Until the moment of eye contact with my instructor, I hadn't even realized that they were all eating together, while I had taken a seat next to a man I started a conversation with upon entering the dining hall. I had just assumed that mingling was what was on the menu, but when I saw that the group that I came with was still grouped together, I questioned my actions. Furthermore, I questioned my comfort level. Why did I feel so comfortable with these bums?

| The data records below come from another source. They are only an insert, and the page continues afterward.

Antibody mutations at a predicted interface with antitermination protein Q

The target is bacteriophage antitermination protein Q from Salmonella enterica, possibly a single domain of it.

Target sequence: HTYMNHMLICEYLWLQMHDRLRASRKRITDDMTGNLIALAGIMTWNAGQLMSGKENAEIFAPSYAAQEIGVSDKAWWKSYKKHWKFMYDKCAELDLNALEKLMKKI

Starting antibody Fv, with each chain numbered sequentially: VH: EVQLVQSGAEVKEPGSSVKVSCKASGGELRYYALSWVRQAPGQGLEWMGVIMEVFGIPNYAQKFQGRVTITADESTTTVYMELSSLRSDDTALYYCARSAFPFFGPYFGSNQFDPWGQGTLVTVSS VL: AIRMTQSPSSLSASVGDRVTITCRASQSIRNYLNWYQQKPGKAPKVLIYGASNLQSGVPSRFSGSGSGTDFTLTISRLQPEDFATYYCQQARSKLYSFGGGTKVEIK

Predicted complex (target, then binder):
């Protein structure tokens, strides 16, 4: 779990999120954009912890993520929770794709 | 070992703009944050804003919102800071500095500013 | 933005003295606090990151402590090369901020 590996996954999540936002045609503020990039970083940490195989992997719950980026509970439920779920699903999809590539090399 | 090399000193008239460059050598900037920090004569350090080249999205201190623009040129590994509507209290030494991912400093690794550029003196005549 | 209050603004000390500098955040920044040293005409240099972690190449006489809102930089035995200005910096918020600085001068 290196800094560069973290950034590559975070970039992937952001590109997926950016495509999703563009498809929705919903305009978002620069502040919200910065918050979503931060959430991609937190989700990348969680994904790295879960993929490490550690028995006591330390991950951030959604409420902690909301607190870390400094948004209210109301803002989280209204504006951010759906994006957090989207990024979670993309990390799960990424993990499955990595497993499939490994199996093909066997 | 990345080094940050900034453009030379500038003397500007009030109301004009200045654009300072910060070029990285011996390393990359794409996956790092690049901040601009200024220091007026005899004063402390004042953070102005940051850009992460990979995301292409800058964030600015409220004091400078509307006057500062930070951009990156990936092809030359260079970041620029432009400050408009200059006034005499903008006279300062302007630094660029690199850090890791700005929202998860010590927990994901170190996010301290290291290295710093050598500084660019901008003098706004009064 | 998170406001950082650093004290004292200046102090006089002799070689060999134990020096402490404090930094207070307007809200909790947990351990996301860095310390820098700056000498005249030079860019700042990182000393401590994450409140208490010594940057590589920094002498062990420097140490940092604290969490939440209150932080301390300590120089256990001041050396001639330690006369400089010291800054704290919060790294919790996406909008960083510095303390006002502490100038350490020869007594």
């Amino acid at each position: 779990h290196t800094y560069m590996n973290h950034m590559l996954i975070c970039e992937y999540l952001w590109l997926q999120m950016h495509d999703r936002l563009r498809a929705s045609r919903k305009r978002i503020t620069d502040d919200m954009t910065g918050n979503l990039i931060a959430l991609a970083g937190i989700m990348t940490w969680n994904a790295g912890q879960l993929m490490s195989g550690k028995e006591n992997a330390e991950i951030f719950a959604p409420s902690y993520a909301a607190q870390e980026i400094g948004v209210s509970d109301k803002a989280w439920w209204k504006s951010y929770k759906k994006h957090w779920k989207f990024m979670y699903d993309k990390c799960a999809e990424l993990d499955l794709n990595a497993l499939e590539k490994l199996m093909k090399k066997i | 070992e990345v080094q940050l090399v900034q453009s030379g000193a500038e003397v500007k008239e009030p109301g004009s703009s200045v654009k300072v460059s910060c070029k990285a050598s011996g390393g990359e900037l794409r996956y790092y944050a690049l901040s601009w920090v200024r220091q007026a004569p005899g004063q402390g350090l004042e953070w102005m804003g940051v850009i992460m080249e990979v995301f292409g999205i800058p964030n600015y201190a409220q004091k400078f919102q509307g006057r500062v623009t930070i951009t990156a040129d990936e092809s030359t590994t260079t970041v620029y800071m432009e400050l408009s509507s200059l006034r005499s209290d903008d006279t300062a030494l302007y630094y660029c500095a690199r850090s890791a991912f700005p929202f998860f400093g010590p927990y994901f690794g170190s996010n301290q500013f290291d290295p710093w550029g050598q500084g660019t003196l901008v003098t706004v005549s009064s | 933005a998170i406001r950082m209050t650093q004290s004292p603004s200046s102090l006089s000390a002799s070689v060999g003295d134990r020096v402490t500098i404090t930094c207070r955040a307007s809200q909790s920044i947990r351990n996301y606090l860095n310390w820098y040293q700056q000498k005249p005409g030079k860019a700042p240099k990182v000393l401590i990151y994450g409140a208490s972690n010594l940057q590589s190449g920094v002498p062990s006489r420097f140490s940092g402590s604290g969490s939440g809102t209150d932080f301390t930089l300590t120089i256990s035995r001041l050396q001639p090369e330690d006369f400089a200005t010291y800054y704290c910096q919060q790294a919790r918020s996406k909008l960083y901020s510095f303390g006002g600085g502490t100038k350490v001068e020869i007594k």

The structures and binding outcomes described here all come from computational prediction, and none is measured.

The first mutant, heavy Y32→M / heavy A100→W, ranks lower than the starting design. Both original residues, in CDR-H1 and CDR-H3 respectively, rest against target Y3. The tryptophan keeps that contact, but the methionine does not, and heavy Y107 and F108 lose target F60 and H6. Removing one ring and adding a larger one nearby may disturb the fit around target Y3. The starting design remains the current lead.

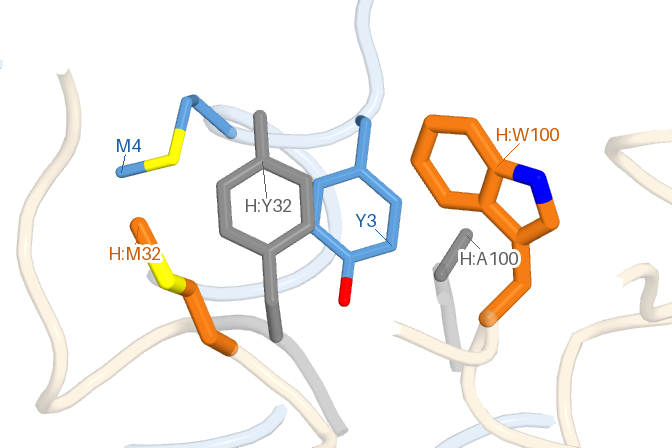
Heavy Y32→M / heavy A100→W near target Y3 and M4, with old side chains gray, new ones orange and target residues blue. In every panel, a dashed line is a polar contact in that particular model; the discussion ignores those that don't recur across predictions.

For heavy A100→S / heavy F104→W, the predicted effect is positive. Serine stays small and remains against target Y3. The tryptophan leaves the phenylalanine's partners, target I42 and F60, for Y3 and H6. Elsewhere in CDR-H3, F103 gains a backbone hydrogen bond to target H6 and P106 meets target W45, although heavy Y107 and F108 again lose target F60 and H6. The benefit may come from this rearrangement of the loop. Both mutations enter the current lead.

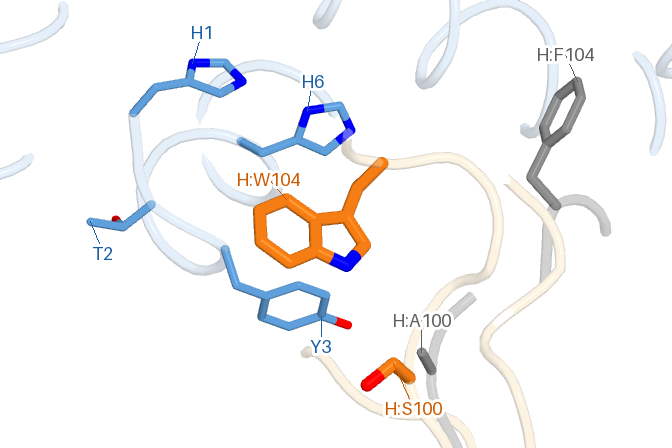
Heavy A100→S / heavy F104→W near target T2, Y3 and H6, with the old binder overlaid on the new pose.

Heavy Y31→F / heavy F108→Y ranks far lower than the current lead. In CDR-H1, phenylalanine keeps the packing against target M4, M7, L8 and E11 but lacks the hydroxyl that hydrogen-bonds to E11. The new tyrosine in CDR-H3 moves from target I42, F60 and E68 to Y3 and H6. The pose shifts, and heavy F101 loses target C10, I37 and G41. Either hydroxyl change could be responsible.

I have worked in the human services arena for the better part of 18 years. During that time, I have been most comfortable working outside office settings, in the field, away from peers. I have to dig deep to attend meetings and talk shop with colleagues. I feel out of place. I much prefer to be behind the scenes, away from some of the cultural norms that make up the microsociety of professional helpers. I find the gap between theory and practice to be broad, at least as wide as the space between the tables that day.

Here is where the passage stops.